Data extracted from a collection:
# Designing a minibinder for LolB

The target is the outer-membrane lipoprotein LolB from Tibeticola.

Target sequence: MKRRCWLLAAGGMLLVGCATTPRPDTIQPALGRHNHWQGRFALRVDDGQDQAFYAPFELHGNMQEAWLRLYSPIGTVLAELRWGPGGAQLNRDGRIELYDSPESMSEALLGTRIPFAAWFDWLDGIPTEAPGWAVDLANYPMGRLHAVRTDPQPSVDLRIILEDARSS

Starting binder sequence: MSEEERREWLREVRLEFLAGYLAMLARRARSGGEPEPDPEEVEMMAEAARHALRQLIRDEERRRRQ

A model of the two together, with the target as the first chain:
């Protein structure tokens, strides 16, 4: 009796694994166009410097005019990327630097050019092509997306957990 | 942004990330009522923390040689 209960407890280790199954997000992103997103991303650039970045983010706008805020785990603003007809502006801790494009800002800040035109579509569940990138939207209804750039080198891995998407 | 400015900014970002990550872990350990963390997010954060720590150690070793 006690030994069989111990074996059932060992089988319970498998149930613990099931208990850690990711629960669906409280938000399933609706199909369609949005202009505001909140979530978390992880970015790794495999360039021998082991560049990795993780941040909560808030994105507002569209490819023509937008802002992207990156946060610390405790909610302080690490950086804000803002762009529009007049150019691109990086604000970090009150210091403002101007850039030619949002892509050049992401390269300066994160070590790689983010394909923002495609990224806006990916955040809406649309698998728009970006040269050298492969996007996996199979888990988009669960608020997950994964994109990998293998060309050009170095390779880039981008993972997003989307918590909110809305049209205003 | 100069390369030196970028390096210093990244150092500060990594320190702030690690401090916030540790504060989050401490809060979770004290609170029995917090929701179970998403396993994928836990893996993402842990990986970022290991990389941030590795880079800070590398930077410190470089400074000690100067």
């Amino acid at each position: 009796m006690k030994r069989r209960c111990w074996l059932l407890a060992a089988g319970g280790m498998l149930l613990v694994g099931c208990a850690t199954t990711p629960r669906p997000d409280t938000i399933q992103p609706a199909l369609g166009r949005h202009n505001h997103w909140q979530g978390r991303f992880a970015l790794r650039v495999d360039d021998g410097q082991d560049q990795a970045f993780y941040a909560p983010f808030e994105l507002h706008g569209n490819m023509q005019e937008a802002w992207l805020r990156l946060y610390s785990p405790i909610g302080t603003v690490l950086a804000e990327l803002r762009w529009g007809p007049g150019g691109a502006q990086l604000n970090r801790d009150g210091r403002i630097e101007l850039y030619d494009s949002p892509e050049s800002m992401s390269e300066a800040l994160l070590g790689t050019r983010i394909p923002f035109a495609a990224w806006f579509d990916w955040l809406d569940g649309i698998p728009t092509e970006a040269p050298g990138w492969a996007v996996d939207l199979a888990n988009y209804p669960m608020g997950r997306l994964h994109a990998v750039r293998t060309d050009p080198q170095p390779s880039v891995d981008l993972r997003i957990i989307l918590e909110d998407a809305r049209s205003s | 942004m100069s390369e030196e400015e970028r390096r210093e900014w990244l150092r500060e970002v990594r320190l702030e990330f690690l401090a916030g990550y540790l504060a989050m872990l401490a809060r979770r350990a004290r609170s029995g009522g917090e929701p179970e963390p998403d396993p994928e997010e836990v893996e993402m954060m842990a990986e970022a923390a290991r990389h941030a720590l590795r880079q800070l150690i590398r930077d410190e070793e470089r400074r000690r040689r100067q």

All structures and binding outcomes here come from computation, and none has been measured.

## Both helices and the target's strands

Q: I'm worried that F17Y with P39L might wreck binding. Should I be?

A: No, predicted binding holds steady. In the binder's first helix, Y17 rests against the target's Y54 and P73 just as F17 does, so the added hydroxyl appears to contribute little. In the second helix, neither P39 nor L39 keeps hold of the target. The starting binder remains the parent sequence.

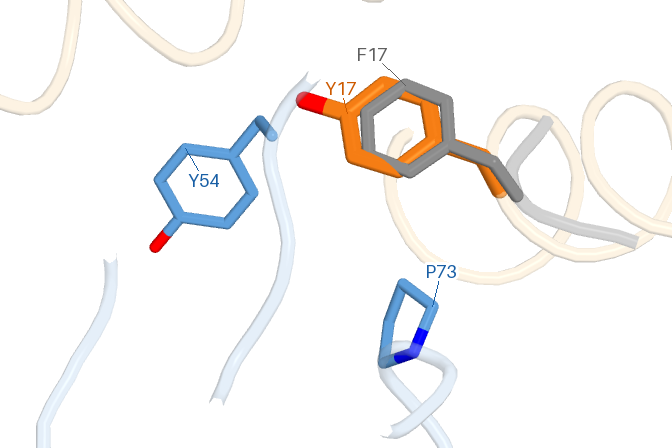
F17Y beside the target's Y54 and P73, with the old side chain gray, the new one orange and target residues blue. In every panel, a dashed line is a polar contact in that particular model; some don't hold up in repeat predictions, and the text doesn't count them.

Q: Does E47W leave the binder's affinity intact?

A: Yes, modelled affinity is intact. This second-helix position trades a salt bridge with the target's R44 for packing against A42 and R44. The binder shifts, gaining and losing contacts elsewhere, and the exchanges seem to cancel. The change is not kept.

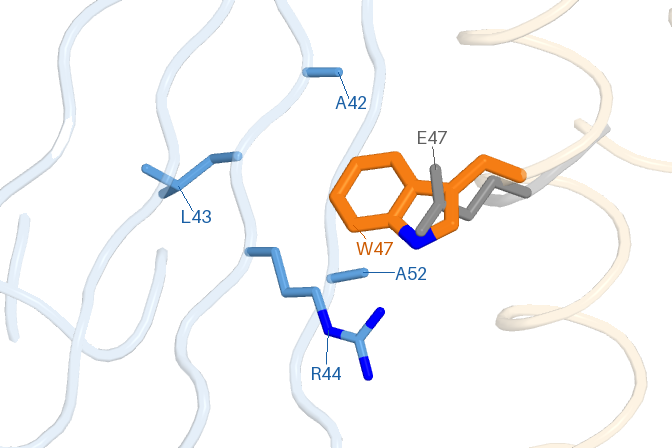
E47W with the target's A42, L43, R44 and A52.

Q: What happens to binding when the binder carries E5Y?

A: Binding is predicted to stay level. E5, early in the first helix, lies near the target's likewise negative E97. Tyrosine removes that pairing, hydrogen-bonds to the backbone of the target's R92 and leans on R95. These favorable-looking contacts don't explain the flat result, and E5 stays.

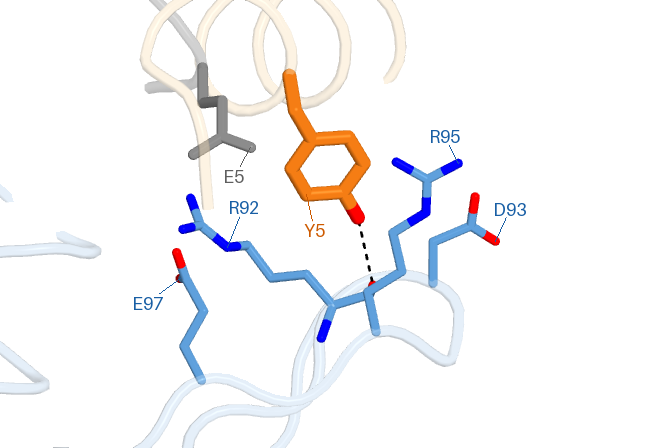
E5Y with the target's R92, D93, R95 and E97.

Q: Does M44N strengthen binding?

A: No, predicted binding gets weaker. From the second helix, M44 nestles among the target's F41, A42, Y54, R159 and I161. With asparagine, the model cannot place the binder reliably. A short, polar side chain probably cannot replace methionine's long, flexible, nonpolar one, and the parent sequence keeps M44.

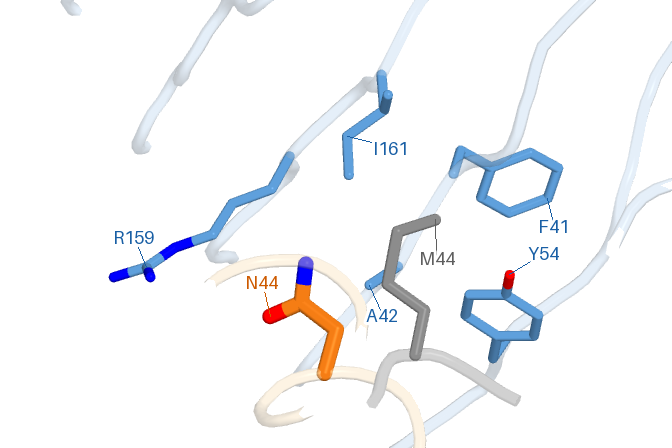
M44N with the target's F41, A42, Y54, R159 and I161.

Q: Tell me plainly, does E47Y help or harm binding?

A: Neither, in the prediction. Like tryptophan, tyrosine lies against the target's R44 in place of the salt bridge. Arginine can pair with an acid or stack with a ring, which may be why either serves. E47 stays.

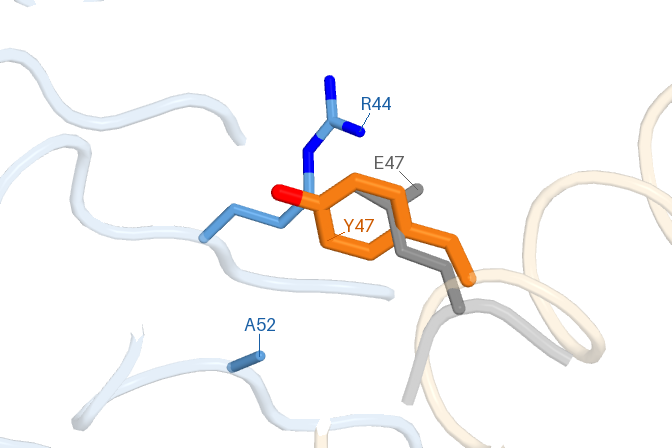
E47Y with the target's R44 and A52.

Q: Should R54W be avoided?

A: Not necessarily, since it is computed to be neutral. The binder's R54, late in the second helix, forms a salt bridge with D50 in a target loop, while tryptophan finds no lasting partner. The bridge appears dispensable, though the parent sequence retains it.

...

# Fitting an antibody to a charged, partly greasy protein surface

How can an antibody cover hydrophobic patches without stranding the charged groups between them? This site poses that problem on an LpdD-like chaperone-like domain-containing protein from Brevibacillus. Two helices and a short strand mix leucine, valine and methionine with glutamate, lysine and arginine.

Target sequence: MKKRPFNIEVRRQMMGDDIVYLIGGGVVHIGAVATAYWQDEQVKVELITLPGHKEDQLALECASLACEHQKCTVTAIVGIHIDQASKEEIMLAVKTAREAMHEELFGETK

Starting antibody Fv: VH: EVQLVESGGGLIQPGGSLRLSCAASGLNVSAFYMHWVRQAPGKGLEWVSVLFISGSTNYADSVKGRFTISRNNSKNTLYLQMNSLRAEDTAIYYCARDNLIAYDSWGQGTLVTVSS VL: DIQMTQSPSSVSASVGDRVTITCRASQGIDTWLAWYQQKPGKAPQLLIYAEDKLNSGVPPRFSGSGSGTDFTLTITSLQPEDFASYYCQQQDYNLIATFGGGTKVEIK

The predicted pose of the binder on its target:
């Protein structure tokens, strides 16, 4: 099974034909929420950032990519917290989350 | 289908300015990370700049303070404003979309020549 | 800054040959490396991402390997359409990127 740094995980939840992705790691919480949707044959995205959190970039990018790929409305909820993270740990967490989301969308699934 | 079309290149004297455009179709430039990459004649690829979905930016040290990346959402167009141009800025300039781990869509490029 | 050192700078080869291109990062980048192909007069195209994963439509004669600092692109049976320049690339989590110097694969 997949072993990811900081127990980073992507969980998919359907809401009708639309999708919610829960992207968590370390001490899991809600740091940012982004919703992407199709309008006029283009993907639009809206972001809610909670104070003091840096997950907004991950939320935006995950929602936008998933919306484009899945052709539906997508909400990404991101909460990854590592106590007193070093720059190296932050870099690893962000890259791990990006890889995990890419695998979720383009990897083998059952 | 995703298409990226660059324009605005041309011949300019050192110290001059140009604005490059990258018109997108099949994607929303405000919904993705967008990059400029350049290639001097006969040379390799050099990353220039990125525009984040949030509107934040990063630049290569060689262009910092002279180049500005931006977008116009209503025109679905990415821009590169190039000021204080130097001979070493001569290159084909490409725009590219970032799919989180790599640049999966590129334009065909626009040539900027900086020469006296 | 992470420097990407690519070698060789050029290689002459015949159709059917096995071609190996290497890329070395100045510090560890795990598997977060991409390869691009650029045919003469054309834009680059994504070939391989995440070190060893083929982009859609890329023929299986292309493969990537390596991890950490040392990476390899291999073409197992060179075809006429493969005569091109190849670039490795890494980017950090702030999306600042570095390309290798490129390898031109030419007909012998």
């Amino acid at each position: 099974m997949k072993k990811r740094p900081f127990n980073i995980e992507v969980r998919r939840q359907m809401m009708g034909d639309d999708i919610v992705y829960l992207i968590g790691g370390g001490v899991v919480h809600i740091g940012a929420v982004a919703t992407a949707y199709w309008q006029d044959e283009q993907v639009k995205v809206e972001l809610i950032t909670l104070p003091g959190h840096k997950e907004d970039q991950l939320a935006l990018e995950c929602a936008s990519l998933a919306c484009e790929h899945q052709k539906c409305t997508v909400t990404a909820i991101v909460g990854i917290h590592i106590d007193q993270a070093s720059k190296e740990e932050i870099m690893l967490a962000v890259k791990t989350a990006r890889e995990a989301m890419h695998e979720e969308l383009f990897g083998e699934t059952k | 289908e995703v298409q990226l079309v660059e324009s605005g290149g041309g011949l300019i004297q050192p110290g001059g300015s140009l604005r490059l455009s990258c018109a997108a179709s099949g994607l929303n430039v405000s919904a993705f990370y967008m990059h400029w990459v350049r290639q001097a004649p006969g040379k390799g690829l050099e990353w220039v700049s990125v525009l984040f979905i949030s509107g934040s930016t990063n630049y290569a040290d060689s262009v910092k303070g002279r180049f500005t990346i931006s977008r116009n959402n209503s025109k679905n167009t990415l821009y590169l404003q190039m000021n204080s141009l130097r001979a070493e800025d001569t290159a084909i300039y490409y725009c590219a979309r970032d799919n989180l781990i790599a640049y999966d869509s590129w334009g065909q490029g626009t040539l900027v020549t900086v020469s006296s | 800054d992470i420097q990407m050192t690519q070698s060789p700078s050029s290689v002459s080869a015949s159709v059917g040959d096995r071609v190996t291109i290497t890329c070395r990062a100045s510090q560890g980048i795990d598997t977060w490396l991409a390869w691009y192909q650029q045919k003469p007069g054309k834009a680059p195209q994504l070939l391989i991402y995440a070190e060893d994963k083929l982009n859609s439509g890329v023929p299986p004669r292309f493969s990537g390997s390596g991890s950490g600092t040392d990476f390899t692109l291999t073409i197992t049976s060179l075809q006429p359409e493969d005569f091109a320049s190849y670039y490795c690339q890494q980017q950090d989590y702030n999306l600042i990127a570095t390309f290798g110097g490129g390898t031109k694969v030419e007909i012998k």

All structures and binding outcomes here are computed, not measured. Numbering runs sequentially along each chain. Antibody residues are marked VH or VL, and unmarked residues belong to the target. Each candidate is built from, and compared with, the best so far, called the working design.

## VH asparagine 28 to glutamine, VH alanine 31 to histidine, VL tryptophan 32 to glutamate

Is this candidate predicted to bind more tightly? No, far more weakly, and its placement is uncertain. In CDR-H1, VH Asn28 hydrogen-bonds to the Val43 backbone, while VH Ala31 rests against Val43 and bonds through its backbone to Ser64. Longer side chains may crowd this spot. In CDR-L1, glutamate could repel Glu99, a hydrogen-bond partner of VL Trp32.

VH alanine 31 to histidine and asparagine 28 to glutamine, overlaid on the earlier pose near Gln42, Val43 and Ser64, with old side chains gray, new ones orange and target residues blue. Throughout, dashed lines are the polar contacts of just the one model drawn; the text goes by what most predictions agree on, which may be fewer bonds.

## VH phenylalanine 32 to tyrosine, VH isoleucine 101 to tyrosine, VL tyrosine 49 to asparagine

■ How to complete this task ■
Quote the data above exactly from the line with "E47W with the target's A42, L43, R44 and A52." to the line with "A: Not necessarily, since", both ends counted, and nothing else. Pictures don't go in.

■ Output for this task ■
E47W with the target's A42, L43, R44 and A52.

Q: What happens to binding when the binder carries E5Y?

A: Binding is predicted to stay level. E5, early in the first helix, lies near the target's likewise negative E97. Tyrosine removes that pairing, hydrogen-bonds to the backbone of the target's R92 and leans on R95. These favorable-looking contacts don't explain the flat result, and E5 stays.

E5Y with the target's R92, D93, R95 and E97.

Q: Does M44N strengthen binding?

A: No, predicted binding gets weaker. From the second helix, M44 nestles among the target's F41, A42, Y54, R159 and I161. With asparagine, the model cannot place the binder reliably. A short, polar side chain probably cannot replace methionine's long, flexible, nonpolar one, and the parent sequence keeps M44.

M44N with the target's F41, A42, Y54, R159 and I161.

Q: Tell me plainly, does E47Y help or harm binding?

A: Neither, in the prediction. Like tryptophan, tyrosine lies against the target's R44 in place of the salt bridge. Arginine can pair with an acid or stack with a ring, which may be why either serves. E47 stays.

E47Y with the target's R44 and A52.

Q: Should R54W be avoided?

A: Not necessarily, since it is computed to be neutral. The binder's R54, late in the second helix, forms a salt bridge with D50 in a target loop, while tryptophan finds no lasting partner. The bridge appears dispensable, though the parent sequence retains it.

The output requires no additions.